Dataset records
+--

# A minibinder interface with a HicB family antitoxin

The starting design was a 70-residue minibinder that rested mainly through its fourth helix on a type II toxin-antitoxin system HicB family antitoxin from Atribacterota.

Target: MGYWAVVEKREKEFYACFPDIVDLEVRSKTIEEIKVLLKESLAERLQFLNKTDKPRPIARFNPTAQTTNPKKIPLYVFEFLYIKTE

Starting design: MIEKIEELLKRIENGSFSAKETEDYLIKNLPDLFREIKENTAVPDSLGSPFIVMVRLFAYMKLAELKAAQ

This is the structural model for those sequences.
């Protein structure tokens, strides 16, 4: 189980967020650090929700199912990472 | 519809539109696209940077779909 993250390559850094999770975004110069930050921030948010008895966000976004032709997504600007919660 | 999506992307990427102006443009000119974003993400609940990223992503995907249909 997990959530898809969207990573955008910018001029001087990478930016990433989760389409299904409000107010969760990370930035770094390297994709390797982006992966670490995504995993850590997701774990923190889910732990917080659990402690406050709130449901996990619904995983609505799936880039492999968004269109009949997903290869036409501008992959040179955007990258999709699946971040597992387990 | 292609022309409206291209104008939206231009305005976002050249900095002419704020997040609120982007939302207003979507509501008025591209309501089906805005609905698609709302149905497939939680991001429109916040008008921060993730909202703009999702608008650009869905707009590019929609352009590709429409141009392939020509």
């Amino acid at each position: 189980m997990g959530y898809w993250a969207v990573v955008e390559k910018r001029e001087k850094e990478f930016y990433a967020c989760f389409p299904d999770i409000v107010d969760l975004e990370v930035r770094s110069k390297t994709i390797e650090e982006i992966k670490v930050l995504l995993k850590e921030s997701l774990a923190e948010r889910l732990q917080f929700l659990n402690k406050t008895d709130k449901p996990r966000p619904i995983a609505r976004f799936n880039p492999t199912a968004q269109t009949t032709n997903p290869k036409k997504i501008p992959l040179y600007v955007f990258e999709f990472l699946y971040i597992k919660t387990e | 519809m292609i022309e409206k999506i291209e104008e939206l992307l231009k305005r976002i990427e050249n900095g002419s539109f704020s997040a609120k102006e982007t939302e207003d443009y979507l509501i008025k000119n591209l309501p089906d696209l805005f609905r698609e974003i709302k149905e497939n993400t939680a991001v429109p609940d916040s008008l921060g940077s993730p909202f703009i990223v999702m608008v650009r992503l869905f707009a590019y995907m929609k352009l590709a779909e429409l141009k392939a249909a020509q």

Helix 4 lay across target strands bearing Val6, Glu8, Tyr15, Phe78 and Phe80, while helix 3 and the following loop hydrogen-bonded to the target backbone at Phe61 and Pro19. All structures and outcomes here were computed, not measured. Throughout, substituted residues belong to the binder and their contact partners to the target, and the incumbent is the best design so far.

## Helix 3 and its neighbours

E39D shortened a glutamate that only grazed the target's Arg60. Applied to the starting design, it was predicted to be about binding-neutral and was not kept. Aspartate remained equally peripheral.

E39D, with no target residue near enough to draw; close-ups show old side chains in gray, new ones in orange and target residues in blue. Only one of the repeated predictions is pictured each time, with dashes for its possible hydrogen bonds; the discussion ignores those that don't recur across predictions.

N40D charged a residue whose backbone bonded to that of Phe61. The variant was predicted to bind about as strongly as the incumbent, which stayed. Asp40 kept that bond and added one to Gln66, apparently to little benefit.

+--

- **Task details**
Please output each record exactly as it appears above.

- **Answer to this task**
# A minibinder interface with a HicB family antitoxin

The starting design was a 70-residue minibinder that rested mainly through its fourth helix on a type II toxin-antitoxin system HicB family antitoxin from Atribacterota.

Target: MGYWAVVEKREKEFYACFPDIVDLEVRSKTIEEIKVLLKESLAERLQFLNKTDKPRPIARFNPTAQTTNPKKIPLYVFEFLYIKTE

Starting design: MIEKIEELLKRIENGSFSAKETEDYLIKNLPDLFREIKENTAVPDSLGSPFIVMVRLFAYMKLAELKAAQ

This is the structural model for those sequences.
């Protein structure tokens, strides 16, 4: 189980967020650090929700199912990472 | 519809539109696209940077779909 993250390559850094999770975004110069930050921030948010008895966000976004032709997504600007919660 | 999506992307990427102006443009000119974003993400609940990223992503995907249909 997990959530898809969207990573955008910018001029001087990478930016990433989760389409299904409000107010969760990370930035770094390297994709390797982006992966670490995504995993850590997701774990923190889910732990917080659990402690406050709130449901996990619904995983609505799936880039492999968004269109009949997903290869036409501008992959040179955007990258999709699946971040597992387990 | 292609022309409206291209104008939206231009305005976002050249900095002419704020997040609120982007939302207003979507509501008025591209309501089906805005609905698609709302149905497939939680991001429109916040008008921060993730909202703009999702608008650009869905707009590019929609352009590709429409141009392939020509």
């Amino acid at each position: 189980m997990g959530y898809w993250a969207v990573v955008e390559k910018r001029e001087k850094e990478f930016y990433a967020c989760f389409p299904d999770i409000v107010d969760l975004e990370v930035r770094s110069k390297t994709i390797e650090e982006i992966k670490v930050l995504l995993k850590e921030s997701l774990a923190e948010r889910l732990q917080f929700l659990n402690k406050t008895d709130k449901p996990r966000p619904i995983a609505r976004f799936n880039p492999t199912a968004q269109t009949t032709n997903p290869k036409k997504i501008p992959l040179y600007v955007f990258e999709f990472l699946y971040i597992k919660t387990e | 519809m292609i022309e409206k999506i291209e104008e939206l992307l231009k305005r976002i990427e050249n900095g002419s539109f704020s997040a609120k102006e982007t939302e207003d443009y979507l509501i008025k000119n591209l309501p089906d696209l805005f609905r698609e974003i709302k149905e497939n993400t939680a991001v429109p609940d916040s008008l921060g940077s993730p909202f703009i990223v999702m608008v650009r992503l869905f707009a590019y995907m929609k352009l590709a779909e429409l141009k392939a249909a020509q």

Helix 4 lay across target strands bearing Val6, Glu8, Tyr15, Phe78 and Phe80, while helix 3 and the following loop hydrogen-bonded to the target backbone at Phe61 and Pro19. All structures and outcomes here were computed, not measured. Throughout, substituted residues belong to the binder and their contact partners to the target, and the incumbent is the best design so far.

## Helix 3 and its neighbours

E39D shortened a glutamate that only grazed the target's Arg60. Applied to the starting design, it was predicted to be about binding-neutral and was not kept. Aspartate remained equally peripheral.

E39D, with no target residue near enough to draw; close-ups show old side chains in gray, new ones in orange and target residues in blue. Only one of the repeated predictions is pictured each time, with dashes for its possible hydrogen bonds; the discussion ignores those that don't recur across predictions.

N40D charged a residue whose backbone bonded to that of Phe61. The variant was predicted to bind about as strongly as the incumbent, which stayed. Asp40 kept that bond and added one to Gln66, apparently to little benefit.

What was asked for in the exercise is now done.